(RECORDS SHOWN begins)

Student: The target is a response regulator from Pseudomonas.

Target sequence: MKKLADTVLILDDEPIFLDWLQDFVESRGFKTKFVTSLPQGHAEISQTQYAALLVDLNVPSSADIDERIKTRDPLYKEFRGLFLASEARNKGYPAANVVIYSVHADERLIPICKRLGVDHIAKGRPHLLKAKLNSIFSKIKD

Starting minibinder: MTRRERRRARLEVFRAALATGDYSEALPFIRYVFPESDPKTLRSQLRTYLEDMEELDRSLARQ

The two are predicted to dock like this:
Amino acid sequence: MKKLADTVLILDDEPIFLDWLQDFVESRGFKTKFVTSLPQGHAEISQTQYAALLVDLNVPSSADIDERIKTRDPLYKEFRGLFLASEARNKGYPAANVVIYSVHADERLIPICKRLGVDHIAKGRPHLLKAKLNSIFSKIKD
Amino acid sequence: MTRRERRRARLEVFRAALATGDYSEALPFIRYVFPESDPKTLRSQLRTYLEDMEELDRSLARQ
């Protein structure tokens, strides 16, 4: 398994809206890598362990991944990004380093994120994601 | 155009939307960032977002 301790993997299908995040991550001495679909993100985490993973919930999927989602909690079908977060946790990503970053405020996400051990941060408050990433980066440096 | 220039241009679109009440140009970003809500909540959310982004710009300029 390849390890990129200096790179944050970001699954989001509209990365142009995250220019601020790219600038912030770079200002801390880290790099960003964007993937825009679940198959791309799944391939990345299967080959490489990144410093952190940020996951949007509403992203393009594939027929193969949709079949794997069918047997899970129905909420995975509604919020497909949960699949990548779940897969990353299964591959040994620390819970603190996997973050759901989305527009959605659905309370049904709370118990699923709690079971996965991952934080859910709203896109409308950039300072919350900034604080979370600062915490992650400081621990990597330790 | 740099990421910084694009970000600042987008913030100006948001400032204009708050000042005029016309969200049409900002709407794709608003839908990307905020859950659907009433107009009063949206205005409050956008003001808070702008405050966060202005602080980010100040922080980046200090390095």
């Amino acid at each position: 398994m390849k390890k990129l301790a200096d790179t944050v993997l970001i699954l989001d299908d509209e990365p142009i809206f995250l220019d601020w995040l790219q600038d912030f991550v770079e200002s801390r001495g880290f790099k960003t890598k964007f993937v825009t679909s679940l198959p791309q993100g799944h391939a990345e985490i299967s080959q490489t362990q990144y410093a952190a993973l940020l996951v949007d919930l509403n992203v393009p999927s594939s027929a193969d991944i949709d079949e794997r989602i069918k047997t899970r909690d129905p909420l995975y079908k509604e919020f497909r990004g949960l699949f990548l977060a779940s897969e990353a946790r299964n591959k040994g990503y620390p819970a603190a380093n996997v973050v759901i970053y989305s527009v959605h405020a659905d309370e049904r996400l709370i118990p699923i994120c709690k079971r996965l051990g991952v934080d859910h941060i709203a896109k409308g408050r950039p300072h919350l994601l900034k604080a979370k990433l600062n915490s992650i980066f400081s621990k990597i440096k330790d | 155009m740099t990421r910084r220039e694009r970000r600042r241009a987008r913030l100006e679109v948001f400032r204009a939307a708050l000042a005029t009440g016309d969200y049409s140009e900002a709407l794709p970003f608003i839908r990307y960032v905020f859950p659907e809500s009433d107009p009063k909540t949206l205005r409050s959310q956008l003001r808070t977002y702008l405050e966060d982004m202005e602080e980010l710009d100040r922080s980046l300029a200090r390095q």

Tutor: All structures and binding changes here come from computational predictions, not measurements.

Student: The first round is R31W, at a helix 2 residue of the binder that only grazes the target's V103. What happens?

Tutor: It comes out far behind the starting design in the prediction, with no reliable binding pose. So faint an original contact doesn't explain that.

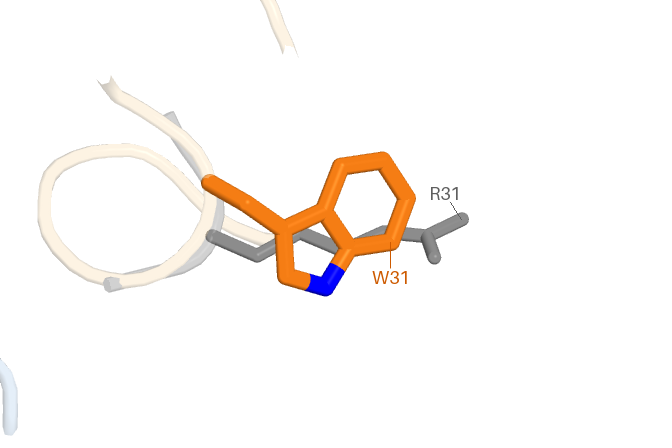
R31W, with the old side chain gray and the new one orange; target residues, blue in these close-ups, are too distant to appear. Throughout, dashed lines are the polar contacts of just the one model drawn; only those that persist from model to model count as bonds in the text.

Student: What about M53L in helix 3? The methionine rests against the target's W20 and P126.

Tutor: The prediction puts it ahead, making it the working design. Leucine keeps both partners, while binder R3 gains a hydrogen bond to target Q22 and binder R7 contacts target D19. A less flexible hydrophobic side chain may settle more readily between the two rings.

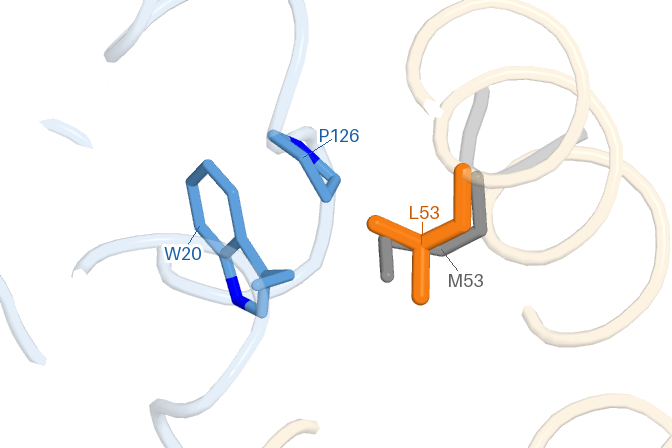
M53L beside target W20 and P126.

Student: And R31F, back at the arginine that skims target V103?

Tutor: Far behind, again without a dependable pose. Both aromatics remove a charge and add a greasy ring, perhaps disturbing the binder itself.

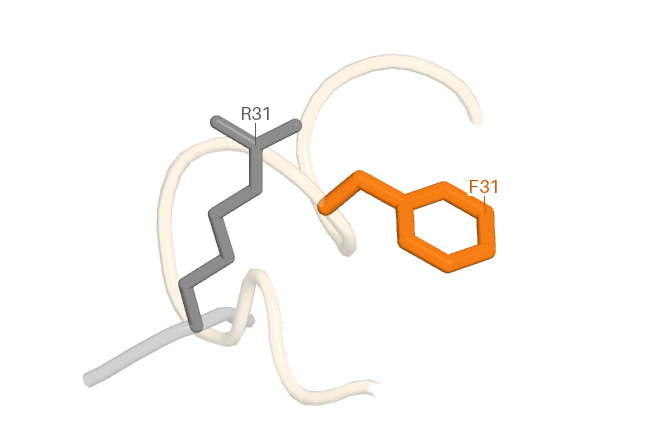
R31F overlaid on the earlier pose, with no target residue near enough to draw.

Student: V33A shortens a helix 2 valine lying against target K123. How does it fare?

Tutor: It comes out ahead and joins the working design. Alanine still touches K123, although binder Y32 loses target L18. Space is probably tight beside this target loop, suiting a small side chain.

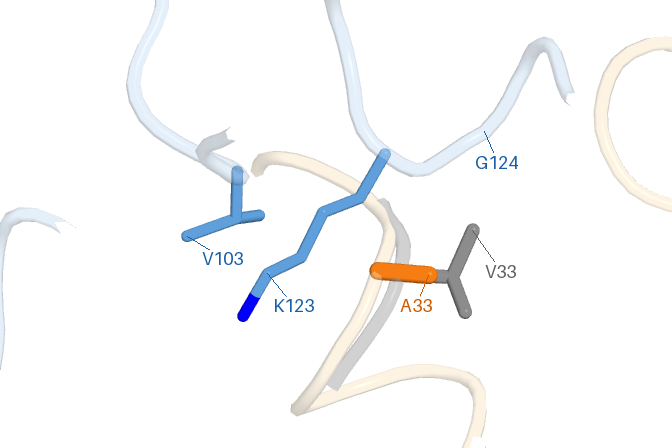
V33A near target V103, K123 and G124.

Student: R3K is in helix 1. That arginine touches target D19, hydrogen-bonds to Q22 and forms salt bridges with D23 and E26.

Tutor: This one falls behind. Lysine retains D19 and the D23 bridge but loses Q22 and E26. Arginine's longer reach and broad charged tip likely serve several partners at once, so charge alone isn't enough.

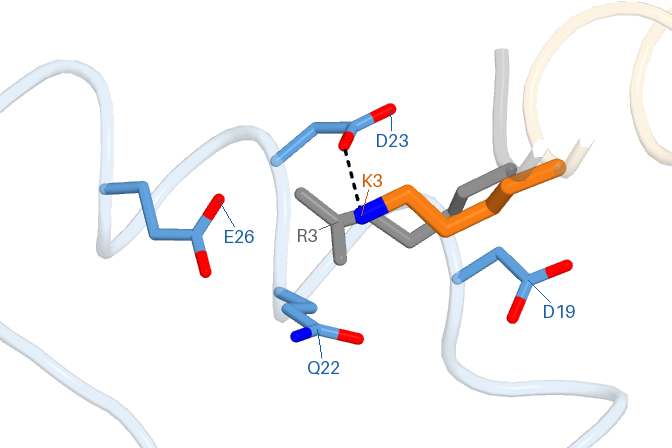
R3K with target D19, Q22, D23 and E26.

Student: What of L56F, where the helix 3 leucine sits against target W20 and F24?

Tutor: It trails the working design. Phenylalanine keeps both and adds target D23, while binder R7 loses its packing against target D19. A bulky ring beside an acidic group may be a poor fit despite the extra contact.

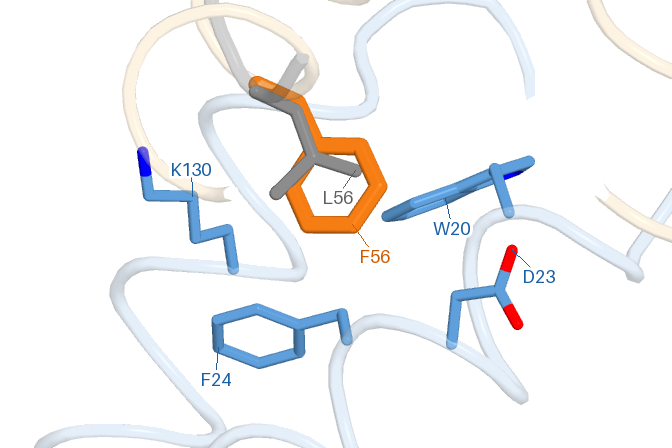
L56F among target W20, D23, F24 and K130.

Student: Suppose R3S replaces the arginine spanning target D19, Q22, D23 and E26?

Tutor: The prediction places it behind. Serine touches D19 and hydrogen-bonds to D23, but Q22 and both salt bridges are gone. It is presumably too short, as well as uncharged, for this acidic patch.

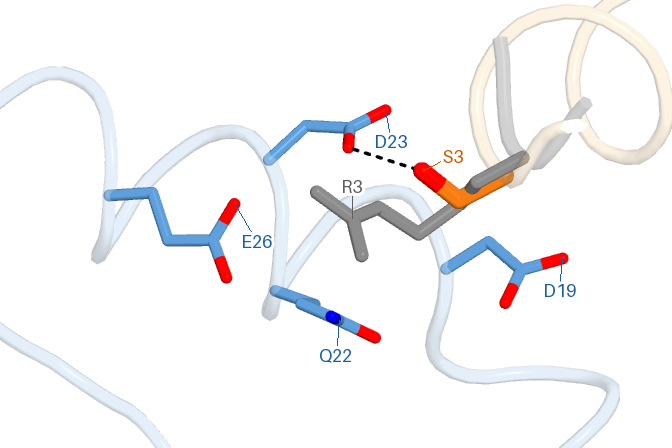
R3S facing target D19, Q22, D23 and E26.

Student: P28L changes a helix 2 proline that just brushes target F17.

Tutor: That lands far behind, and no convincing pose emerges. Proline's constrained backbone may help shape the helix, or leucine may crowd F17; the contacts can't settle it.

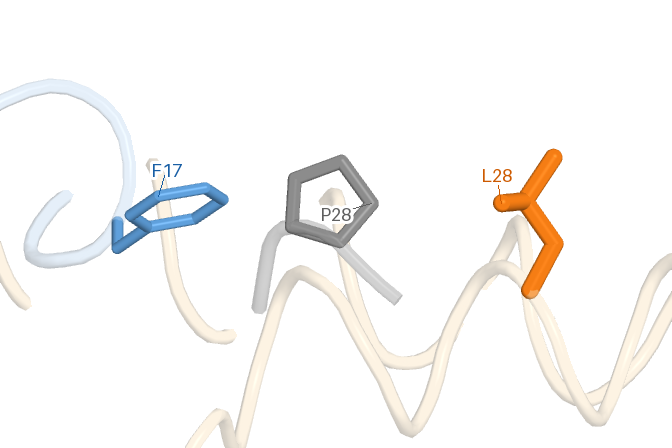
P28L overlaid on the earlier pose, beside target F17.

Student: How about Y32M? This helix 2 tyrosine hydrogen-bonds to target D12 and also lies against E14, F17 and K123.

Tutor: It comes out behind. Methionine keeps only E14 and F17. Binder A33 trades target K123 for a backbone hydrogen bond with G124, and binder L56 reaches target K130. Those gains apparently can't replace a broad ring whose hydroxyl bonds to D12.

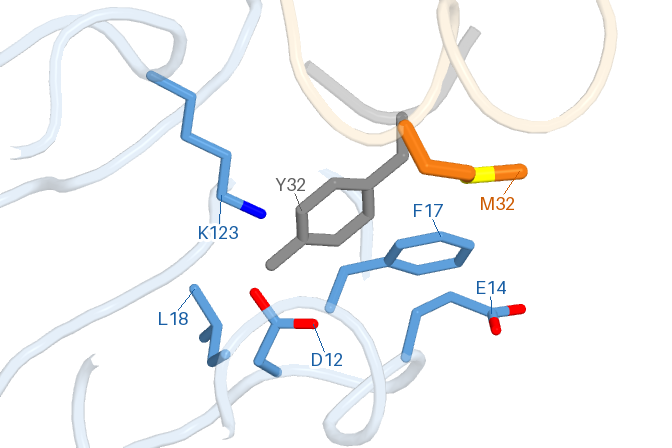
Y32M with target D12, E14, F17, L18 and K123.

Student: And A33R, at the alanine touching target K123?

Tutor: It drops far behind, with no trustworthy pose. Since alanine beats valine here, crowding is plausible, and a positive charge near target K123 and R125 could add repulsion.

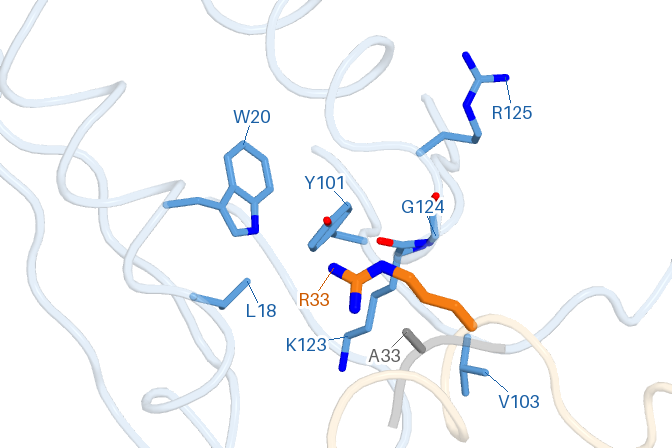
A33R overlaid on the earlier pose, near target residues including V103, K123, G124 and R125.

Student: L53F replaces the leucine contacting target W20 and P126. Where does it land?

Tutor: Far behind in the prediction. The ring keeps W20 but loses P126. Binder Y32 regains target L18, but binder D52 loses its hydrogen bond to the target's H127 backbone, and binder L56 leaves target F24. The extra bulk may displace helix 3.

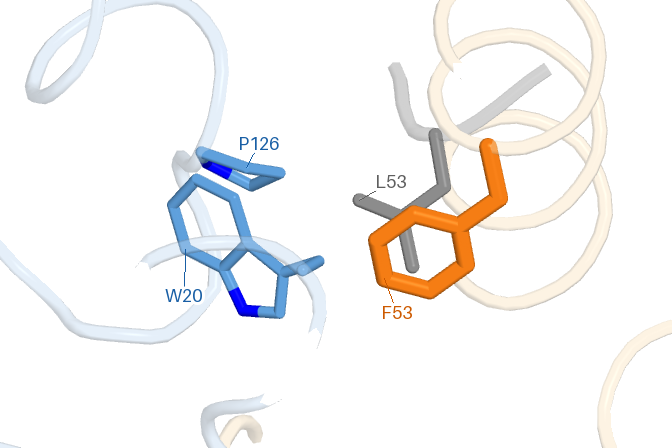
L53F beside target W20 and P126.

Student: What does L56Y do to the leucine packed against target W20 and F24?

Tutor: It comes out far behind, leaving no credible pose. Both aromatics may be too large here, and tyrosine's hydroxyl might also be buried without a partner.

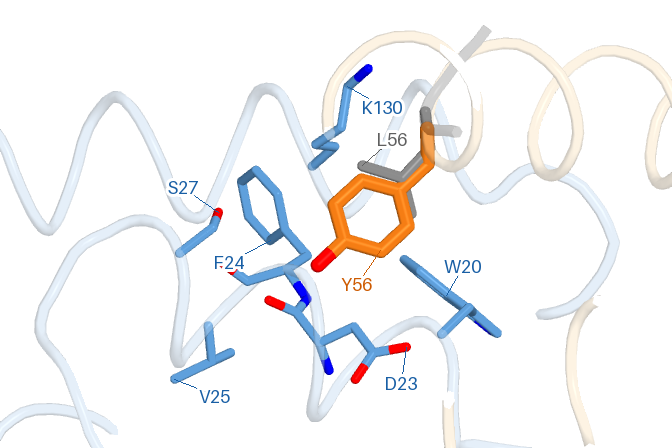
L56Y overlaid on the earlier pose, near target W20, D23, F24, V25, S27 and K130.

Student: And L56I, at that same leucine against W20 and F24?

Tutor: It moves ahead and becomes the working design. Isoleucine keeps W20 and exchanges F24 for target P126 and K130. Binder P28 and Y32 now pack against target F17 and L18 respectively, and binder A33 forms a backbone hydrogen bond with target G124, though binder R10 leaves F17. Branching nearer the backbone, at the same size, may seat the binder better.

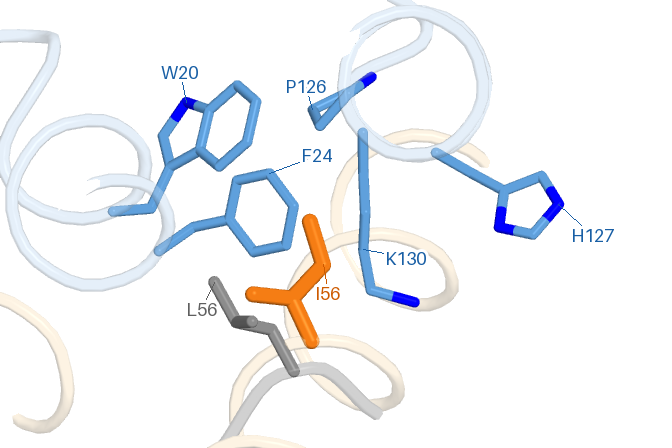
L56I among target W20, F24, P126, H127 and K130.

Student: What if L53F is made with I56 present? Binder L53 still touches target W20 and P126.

(RECORDS SHOWN ends)

Lines with the word "beside" in them are the answer; report each one from the data.

M53L beside target W20 and P126.
Tutor: It comes out ahead and joins the working design. Alanine still touches K123, although binder Y32 loses target L18. Space is probably tight beside this target loop, suiting a small side chain.
Tutor: It trails the working design. Phenylalanine keeps both and adds target D23, while binder R7 loses its packing against target D19. A bulky ring beside an acidic group may be a poor fit despite the extra contact.
P28L overlaid on the earlier pose, beside target F17.
L53F beside target W20 and P126.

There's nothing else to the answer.